ジュリアン・ムーアとシドニー・スウィーニーが共演 『エコー・バレー』は挑戦的な一作に

『エコー・バレー』は挑戦的な一作に

 その結果、ケイトは脅迫者ジャッキー(ドーナル・グリーソン)に大金を要求されることとなる。暴力的で冷酷なジャッキーは、ケイトを支配して自分の思い通りに動かしていく。そんな状況下において力になってくれるのが、親友のレスリー(フィオナ・ショウ)や、知人のエマ(レベッカ・クレスコフ)ら、女性たちの連帯である。

 なかでも、ケイトとともにクィアのコミュニティをかたちづくるレスリーは、不安定なケイトを励まし慰めてくれる、精神的拠りどころとなっている。本作の撮影がおこなわれたというニュージャージー州、そして作中の舞台となっているペンシルベニア州といった、アメリカ北東部は、アメリカ全体のなかでは政治的に進歩的な地域だといえる。ペンシルベニア州もまた、都市部ではLGBTQフレンドリーな傾向がある。

 とはいえ、農村部では保守的な人々も少なくなく、北東部のなかでは政治的な支持傾向が割れることで、近年の大統領選では「激戦州」と呼ばれている。本作で暴力的な男性たちに対して、女性やクィアのコミュニティが連帯して立ち向かう構図は、まさにペンシルベニア州の状況が投影されていると考えられる部分だ。

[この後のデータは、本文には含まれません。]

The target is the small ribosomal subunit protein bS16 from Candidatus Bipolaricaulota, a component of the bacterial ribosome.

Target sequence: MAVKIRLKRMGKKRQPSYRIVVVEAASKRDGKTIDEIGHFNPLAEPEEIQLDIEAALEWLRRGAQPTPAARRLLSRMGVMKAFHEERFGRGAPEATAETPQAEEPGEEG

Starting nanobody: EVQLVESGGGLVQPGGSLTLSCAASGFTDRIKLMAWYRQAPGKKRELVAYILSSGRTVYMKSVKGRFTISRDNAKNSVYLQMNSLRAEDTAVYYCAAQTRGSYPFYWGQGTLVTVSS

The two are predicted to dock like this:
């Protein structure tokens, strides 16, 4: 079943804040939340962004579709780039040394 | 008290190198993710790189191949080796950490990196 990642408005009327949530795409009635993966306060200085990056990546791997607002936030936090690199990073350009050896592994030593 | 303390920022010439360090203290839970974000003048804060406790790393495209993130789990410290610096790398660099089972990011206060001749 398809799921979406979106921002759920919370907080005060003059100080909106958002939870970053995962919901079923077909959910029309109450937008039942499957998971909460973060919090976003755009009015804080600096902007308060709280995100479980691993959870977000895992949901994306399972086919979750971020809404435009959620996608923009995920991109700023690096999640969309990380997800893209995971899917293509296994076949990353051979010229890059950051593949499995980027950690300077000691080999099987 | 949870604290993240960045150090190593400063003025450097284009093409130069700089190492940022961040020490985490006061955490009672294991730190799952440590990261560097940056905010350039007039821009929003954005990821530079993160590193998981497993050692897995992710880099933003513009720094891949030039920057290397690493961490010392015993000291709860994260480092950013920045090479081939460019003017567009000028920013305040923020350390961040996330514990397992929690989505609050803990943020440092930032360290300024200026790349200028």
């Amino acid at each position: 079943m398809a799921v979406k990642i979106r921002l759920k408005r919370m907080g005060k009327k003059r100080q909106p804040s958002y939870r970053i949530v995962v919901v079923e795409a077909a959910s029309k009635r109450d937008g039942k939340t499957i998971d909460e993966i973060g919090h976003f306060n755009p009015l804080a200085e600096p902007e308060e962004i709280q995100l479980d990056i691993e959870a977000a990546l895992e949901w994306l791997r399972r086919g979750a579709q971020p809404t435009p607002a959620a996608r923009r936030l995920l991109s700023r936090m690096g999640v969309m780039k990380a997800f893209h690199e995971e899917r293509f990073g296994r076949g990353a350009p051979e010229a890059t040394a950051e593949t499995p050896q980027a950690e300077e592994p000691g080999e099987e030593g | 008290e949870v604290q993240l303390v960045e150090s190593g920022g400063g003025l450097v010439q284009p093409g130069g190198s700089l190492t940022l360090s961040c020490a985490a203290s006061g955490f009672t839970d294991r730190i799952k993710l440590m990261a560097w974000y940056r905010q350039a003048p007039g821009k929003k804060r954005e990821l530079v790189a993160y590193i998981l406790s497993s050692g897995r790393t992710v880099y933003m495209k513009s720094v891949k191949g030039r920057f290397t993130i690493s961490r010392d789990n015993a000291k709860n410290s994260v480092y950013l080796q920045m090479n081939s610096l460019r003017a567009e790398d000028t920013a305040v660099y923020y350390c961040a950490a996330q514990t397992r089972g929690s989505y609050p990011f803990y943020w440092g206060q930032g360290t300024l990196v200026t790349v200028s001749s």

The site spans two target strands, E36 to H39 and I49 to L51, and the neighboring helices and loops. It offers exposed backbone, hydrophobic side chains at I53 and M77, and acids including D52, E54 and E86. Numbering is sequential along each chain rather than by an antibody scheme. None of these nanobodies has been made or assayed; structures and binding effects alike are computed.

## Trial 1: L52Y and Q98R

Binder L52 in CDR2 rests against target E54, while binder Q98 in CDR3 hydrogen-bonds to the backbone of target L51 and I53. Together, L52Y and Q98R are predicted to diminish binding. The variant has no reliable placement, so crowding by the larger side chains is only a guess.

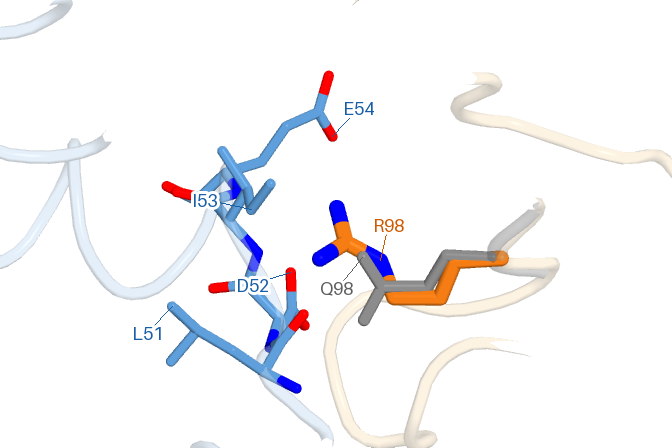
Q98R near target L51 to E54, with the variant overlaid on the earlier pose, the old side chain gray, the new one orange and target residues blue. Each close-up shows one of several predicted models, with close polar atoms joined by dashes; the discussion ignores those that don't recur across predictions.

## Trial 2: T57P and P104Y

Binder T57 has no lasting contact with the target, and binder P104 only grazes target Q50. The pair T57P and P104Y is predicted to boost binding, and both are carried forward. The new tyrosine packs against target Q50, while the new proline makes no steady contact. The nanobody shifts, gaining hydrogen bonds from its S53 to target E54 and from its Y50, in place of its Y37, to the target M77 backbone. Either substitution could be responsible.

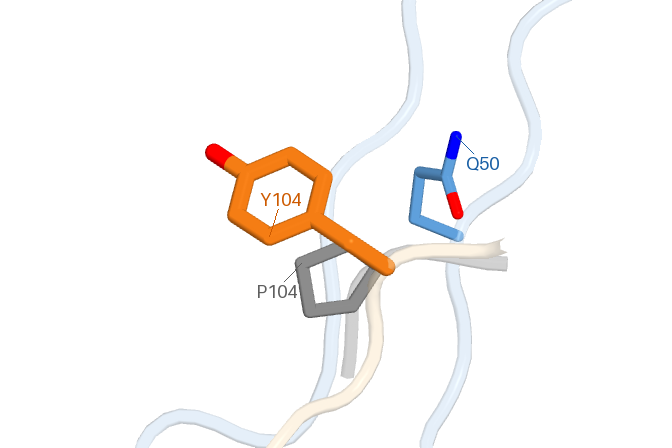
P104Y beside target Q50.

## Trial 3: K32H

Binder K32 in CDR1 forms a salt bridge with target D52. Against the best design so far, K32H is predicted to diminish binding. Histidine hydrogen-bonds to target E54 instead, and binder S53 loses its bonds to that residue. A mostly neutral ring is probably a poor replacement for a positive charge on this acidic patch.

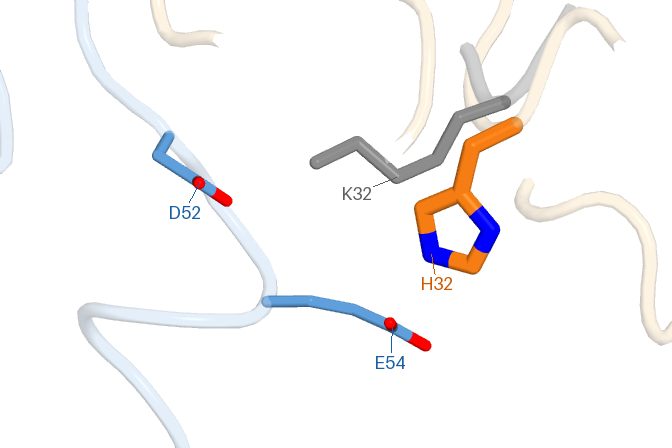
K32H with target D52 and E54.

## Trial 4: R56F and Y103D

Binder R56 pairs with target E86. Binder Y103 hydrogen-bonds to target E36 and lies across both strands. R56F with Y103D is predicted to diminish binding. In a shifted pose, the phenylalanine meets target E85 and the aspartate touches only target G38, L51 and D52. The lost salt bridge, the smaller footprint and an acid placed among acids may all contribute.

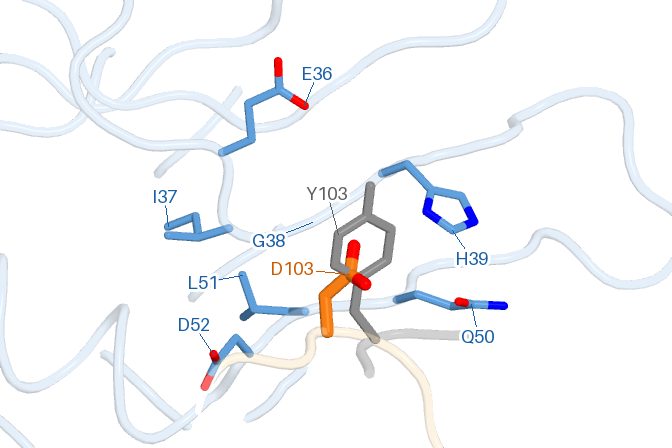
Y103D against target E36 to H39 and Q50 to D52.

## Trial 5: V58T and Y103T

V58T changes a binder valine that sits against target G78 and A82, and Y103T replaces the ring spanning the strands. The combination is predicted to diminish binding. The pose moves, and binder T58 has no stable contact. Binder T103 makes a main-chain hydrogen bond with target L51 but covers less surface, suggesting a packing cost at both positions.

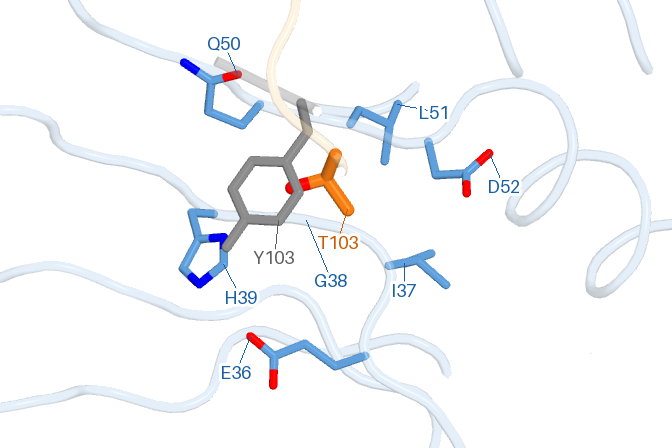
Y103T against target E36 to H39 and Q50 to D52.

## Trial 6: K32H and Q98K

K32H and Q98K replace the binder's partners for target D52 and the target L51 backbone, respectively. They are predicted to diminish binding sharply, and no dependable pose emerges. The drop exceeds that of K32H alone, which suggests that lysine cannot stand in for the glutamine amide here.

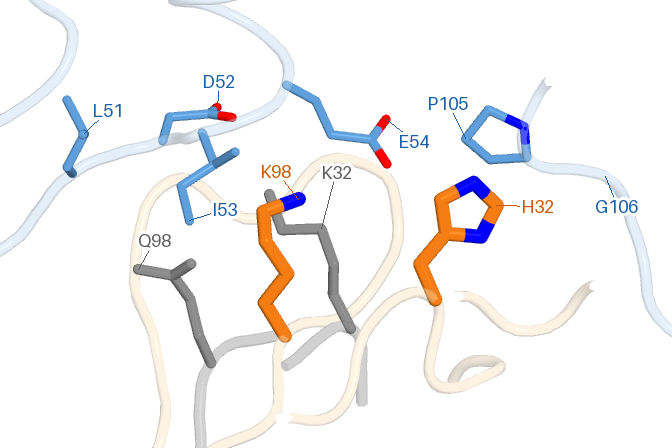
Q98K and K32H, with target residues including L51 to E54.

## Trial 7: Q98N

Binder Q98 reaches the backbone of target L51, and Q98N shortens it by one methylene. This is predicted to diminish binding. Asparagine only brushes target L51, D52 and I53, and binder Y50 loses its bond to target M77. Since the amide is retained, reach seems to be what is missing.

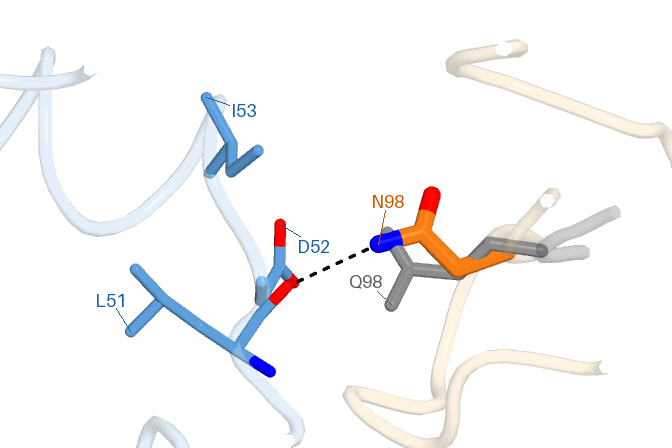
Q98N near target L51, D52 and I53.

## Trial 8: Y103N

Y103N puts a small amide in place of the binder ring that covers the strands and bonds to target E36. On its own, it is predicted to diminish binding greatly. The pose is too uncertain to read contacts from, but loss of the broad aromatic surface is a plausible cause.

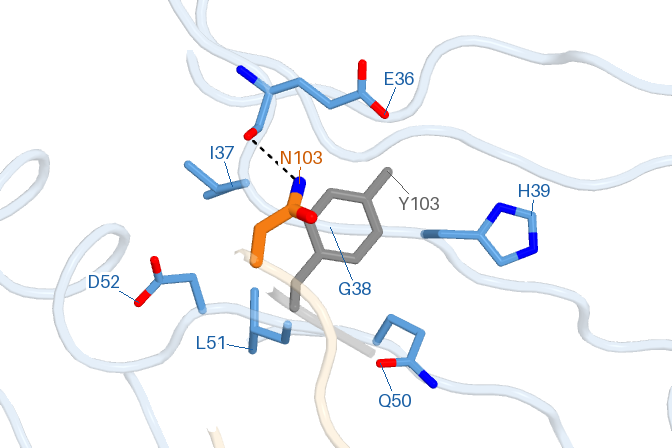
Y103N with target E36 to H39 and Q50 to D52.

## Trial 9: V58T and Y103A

 そんな対立構造を複雑にするのが、娘のクレアの存在だ。彼女は女性の連帯に加わることなく、家族の絆や愛情を利用して、母親のケイトから全てを、計算高く吸い尽くそうとするのだ。そんな悪魔的な性質を持っているのに、彼女の愛らしい顔や困っている姿を目の当たりにしたケイトは、親として助けざるを得なくなってしまうのである。このような役を、スター俳優といえるシドニー・スウィーニーが演じているというのが、素晴らしく上手いキャスティングだといえよう。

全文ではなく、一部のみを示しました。